*DATA FOR REVIEW:*
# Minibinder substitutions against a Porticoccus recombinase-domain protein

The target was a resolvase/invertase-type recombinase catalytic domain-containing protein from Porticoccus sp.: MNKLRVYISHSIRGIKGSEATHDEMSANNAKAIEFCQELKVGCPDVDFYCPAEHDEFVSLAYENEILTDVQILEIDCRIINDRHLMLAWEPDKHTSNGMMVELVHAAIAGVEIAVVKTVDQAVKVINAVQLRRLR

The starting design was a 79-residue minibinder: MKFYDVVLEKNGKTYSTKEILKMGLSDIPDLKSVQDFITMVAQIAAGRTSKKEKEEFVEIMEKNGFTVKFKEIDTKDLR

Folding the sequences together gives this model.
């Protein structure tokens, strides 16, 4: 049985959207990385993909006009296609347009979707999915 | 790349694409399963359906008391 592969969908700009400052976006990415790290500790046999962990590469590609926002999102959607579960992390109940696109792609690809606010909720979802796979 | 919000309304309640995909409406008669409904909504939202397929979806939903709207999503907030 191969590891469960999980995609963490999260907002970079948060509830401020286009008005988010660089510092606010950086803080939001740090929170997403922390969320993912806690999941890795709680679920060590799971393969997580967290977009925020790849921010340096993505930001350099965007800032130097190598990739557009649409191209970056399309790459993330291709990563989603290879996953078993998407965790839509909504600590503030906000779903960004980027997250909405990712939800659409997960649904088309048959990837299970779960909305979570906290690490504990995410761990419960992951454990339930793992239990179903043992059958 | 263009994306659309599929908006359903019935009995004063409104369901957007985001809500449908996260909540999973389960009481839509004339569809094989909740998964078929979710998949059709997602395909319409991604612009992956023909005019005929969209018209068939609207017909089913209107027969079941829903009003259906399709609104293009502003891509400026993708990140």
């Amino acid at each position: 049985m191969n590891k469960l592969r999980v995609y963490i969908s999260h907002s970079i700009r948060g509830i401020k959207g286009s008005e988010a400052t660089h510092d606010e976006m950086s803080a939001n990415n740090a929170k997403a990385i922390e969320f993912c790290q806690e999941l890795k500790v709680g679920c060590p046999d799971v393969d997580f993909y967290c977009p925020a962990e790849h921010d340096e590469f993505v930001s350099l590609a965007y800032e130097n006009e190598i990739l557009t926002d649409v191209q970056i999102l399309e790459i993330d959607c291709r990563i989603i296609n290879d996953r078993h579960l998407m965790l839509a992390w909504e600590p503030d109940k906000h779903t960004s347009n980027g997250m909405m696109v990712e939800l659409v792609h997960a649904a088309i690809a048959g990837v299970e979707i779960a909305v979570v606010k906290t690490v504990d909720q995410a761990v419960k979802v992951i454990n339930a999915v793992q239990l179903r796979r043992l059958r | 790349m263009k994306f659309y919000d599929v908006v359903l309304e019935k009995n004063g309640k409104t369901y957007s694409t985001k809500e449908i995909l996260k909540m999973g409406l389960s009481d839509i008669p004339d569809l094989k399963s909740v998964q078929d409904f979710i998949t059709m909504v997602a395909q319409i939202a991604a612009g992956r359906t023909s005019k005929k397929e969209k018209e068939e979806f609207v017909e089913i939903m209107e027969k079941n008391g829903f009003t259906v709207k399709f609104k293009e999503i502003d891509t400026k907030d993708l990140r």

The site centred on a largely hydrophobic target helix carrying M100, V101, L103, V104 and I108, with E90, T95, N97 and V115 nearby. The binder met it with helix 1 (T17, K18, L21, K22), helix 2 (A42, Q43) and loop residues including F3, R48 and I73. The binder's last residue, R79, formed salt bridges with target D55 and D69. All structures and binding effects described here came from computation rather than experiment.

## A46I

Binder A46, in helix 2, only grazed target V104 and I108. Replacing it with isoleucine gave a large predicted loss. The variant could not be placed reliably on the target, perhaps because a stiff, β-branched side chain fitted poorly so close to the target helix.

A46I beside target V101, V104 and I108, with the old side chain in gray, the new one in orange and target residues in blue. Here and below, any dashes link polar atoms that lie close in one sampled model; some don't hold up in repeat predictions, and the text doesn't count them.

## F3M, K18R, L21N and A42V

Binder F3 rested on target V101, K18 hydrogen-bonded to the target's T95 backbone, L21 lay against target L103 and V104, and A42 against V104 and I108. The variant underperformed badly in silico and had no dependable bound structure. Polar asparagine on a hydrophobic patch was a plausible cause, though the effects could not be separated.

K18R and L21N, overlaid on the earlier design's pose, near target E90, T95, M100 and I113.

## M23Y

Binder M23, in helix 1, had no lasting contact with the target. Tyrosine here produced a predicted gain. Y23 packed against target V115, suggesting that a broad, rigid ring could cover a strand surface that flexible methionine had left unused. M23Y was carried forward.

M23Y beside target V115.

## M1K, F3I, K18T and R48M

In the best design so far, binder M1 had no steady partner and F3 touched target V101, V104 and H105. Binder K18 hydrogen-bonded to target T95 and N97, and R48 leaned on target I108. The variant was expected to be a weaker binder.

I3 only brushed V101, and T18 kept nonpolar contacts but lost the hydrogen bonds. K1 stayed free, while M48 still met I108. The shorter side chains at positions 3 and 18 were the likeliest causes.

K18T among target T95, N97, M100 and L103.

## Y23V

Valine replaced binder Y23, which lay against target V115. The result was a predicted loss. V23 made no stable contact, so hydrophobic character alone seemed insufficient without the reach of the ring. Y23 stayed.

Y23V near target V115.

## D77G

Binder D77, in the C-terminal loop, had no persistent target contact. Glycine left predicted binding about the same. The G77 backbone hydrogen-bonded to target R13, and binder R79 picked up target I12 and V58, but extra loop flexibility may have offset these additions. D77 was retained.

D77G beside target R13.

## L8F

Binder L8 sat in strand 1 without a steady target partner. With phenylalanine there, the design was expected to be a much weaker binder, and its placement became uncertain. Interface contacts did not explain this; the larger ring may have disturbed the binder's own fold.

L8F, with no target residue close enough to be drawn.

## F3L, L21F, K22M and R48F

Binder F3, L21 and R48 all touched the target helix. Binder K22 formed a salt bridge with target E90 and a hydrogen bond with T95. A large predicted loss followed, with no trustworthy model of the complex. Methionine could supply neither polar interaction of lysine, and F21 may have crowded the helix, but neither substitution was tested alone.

*WHAT IS EXPECTED:* Show each line of the data that contains the string "Porticoccus".

*SOLUTION:*
# Minibinder substitutions against a Porticoccus recombinase-domain protein
The target was a resolvase/invertase-type recombinase catalytic domain-containing protein from Porticoccus sp.: MNKLRVYISHSIRGIKGSEATHDEMSANNAKAIEFCQELKVGCPDVDFYCPAEHDEFVSLAYENEILTDVQILEIDCRIINDRHLMLAWEPDKHTSNGMMVELVHAAIAGVEIAVVKTVDQAVKVINAVQLRRLR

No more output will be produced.